Multilaver-Coated Functional Gold Nanoparticles And Their Applications In Biomedicine And Liquid Crystal Devices

The properties of nanoparticles are of great differences compared to bulk materials. Based on the unique optical features brought by an effect called "surface plasmon resonance (SPR)", gold nanoparticles are of great use in optics, physics, biomedicine, etc. This article proposes two innovative multilayer coating methods of gold nanoparticles, introduces their optical and chemical properties as well as functionalization, and establishes their applications in the fields of biomedicine and liquid crystal devices.We will first introduce a silica-polymer-multilayer-coated gold nanorod.

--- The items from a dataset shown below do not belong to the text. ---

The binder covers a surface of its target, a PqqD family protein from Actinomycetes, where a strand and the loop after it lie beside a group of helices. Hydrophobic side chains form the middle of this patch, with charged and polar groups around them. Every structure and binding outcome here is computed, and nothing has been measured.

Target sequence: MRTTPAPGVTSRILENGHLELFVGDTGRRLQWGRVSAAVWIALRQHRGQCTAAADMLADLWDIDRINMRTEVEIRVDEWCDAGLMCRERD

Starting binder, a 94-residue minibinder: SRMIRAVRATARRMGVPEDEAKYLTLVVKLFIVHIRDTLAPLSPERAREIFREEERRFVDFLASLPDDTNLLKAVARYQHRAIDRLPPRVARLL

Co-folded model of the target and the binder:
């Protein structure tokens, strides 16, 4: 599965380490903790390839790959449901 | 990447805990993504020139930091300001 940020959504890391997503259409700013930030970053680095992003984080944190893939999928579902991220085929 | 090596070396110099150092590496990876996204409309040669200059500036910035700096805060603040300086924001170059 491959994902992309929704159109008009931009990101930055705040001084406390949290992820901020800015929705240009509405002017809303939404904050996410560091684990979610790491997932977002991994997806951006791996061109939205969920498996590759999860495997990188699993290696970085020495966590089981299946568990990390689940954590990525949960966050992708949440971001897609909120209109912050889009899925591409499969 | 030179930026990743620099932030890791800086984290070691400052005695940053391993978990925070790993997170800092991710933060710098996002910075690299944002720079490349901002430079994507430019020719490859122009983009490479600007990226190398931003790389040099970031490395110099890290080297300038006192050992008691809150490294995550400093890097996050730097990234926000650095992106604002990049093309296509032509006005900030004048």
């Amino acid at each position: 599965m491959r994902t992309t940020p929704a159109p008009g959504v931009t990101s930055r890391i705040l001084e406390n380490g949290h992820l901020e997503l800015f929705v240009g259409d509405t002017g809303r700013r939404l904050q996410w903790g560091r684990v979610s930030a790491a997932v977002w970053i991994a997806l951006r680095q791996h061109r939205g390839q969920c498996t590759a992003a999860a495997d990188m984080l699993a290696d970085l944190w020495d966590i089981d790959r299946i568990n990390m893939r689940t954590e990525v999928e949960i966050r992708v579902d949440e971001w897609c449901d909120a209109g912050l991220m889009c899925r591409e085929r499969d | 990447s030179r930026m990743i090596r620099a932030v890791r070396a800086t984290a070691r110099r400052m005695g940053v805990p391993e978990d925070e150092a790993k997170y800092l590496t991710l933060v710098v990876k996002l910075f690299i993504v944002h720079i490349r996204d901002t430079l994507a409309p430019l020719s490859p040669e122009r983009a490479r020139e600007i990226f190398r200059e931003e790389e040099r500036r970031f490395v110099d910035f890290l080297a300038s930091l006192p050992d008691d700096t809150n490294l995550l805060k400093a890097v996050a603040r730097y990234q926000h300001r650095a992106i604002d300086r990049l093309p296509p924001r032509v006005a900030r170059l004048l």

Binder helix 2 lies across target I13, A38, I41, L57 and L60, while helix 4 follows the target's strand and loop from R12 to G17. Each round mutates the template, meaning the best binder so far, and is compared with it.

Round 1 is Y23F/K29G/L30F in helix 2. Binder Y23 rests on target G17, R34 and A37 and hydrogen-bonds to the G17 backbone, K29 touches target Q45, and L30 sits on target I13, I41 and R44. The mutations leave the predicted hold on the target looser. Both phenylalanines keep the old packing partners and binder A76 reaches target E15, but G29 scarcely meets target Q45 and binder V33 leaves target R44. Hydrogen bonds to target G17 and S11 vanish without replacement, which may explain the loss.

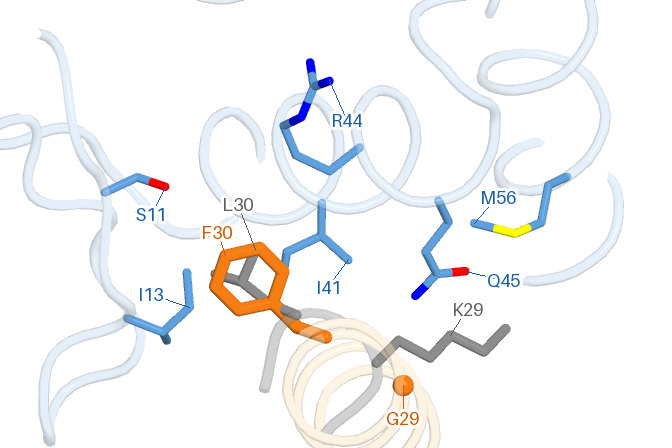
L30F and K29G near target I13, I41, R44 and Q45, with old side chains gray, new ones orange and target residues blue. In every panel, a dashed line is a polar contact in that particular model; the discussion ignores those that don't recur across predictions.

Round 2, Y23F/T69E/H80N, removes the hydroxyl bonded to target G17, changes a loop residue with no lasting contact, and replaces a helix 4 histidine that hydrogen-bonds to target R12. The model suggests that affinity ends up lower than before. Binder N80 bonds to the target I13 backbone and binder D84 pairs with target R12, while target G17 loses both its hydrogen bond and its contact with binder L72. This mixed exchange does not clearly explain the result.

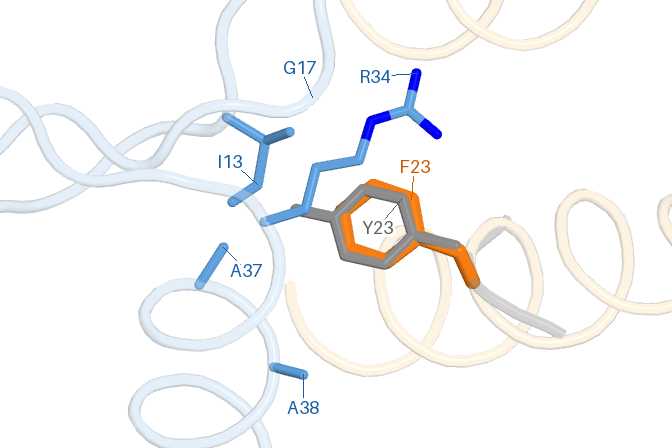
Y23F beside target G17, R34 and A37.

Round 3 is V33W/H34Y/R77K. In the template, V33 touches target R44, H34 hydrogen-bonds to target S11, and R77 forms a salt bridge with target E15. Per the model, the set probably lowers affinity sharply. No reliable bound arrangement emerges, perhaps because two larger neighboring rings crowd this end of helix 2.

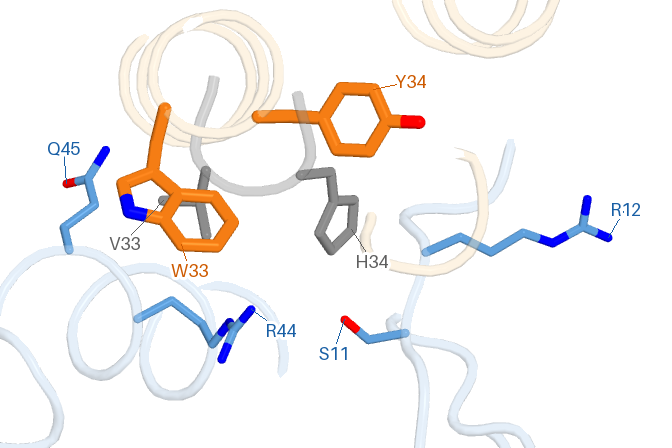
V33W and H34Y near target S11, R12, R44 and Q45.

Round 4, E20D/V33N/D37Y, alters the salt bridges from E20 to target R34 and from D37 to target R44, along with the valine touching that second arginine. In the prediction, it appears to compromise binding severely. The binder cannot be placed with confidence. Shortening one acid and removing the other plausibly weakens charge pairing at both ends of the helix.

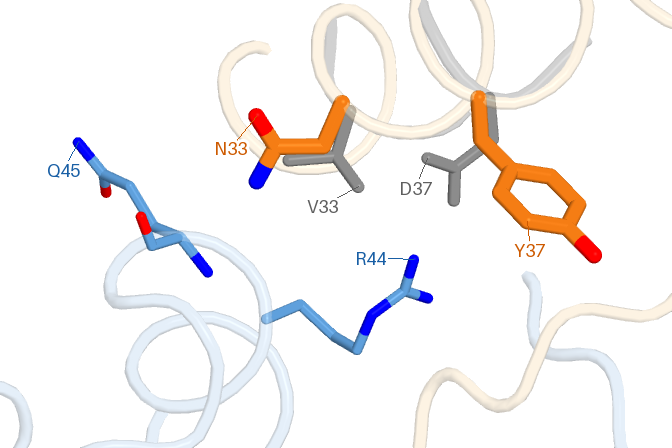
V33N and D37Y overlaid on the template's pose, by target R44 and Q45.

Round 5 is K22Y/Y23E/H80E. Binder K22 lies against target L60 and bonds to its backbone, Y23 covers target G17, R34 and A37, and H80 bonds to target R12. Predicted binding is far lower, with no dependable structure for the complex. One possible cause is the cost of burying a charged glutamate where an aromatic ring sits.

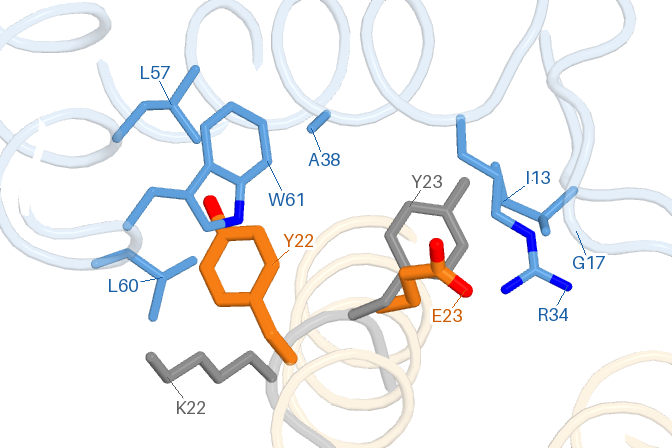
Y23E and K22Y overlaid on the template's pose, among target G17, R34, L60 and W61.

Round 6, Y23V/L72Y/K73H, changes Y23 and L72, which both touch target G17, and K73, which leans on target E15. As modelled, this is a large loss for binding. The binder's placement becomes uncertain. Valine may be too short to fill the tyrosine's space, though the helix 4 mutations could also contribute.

Through the functionalization by fluorescence/Raman reporter molecules, it can carry multiple optical signals, forming relatively independent fluorescence and surface-enhanced Raman Scattering (SERS) channels. We will discuss its tunability in multiple dimensions and the ultra-high stability. Moreover, the photodynamic thrapy (PDT) photosensitizers could also be loaded onto this nanoparticle, giving it a great potential in biological use.Such silica-polymer-coated nanoparticles could be applied into biomedicine applications. We will introduce their circulation, metabolism and aggregation in tumor in vivo. By combining the advantages of both fluorescence imaging and SERS detection, these nanoparticles are applied to achieve fast, large area and specific tumor targeting in vivo. Photodynamic therapy can also be applied right after the detection of tumor, realizing a in vivo simultaneous tumor diagnosis and therapy (theranosis).In the second part of the article, we will introduce another fast, simple, well-controllable and well-adapted multilayer coating methods of gold nanoparticles using small molecules, together with their stability, shell thickness and optical properties. Such nanoparticles can enhance the Raman signals from external molecules without any doping procedures, or, through a very simple modification step, it can also act as a flexible SERS probe.We dope the small-molecule-multilayer-coated gold nanorods and gold nanoplatelets into a liquid crystal, in which they will be aligned and absorb light with a specific polarization, leading to an E-polarizer. We will discuss its polarization-dependent absorption and voltage response, including the measurements of multiple parameters as threshold voltage and response time. We will also discuss, according to the experimental results, the self-assemble aggregation of gold nanoparticles in liquid crystal.